Data to use: Begin
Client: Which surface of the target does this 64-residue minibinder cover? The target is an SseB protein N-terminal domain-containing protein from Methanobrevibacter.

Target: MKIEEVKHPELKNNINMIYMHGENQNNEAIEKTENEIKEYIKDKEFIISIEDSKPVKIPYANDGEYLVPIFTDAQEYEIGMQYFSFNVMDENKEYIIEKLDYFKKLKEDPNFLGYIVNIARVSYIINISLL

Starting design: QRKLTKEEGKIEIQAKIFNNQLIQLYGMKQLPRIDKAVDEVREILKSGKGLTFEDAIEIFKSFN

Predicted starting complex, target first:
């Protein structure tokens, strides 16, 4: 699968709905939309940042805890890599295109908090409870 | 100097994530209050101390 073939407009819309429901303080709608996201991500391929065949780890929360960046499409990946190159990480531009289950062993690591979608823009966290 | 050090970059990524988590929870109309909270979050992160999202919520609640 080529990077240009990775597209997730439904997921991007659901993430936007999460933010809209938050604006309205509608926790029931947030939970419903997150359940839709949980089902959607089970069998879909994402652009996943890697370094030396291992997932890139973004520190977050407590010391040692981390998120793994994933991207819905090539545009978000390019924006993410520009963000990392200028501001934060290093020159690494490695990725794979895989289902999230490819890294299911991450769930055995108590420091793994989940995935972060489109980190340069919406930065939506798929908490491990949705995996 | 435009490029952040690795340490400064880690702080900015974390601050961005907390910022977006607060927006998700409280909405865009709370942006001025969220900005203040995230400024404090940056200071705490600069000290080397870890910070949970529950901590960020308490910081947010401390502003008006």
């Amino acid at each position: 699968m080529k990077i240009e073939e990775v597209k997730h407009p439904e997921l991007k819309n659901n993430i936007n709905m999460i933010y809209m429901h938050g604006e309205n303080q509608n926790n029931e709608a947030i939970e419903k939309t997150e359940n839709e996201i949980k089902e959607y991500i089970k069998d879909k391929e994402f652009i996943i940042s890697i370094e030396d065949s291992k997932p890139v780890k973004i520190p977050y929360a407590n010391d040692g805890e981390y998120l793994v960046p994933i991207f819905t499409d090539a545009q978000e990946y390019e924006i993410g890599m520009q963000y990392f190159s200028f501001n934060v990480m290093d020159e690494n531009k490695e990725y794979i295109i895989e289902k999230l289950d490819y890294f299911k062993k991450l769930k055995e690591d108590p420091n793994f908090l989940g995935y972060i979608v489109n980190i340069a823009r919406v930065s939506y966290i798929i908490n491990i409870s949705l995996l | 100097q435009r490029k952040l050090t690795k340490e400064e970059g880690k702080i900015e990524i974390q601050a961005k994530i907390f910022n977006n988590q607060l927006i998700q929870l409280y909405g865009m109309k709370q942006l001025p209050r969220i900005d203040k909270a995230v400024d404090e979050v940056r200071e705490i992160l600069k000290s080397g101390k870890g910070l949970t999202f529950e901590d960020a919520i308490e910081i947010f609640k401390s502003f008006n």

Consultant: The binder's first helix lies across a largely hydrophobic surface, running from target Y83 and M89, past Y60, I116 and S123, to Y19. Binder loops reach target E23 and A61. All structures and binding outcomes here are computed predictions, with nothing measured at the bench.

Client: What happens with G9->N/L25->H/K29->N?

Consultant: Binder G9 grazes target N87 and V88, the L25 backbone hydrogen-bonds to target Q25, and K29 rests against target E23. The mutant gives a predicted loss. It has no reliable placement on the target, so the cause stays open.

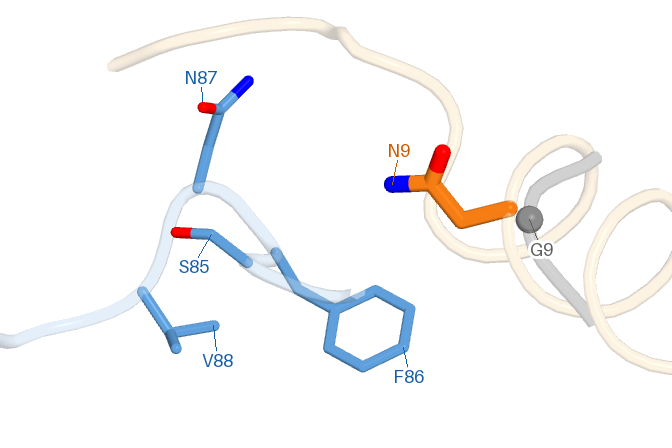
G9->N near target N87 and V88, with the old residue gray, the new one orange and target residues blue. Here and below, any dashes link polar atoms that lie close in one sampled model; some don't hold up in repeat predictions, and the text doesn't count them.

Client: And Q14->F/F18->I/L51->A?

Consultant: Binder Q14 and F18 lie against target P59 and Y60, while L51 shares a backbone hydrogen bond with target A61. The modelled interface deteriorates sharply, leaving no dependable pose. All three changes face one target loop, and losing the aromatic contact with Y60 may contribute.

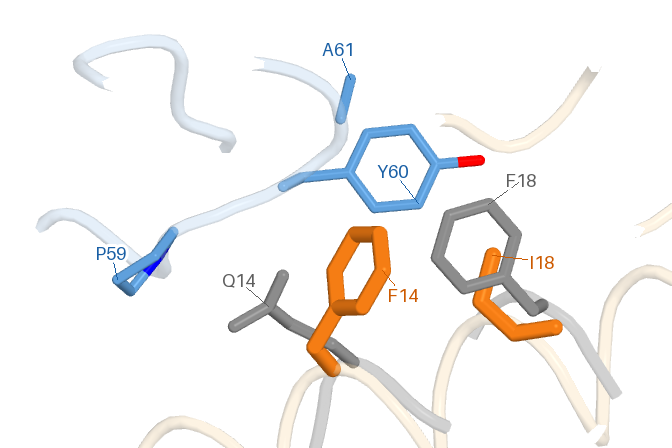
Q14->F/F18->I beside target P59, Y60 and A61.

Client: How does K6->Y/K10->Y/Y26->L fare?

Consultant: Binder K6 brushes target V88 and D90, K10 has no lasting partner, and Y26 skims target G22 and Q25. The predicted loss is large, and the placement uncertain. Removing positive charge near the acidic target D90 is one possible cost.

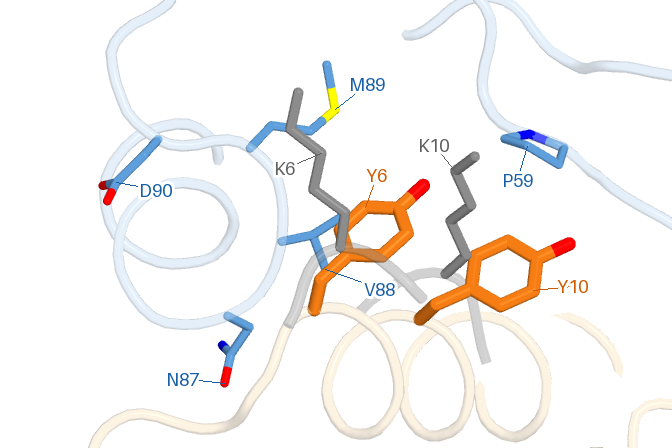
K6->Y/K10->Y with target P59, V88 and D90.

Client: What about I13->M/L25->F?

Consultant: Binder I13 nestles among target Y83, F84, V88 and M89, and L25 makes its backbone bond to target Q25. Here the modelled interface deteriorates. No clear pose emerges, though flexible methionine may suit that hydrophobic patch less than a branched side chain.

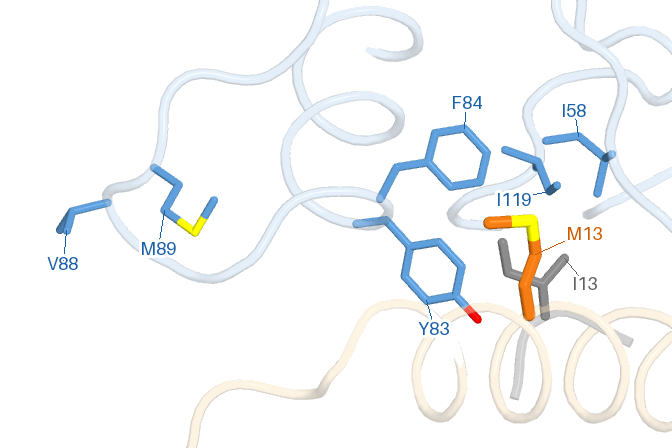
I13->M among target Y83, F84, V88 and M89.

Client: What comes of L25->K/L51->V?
Data to use: End
Exercise goal:
Could you repeat exactly the lines from the one containing "K6->Y/K10->Y with target P59, V88 and D90." through the last line of the records, both included, without the pictures?

Response to the exercise:
K6->Y/K10->Y with target P59, V88 and D90.

Client: What about I13->M/L25->F?

Consultant: Binder I13 nestles among target Y83, F84, V88 and M89, and L25 makes its backbone bond to target Q25. Here the modelled interface deteriorates. No clear pose emerges, though flexible methionine may suit that hydrophobic patch less than a branched side chain.

I13->M among target Y83, F84, V88 and M89.

Client: What comes of L25->K/L51->V?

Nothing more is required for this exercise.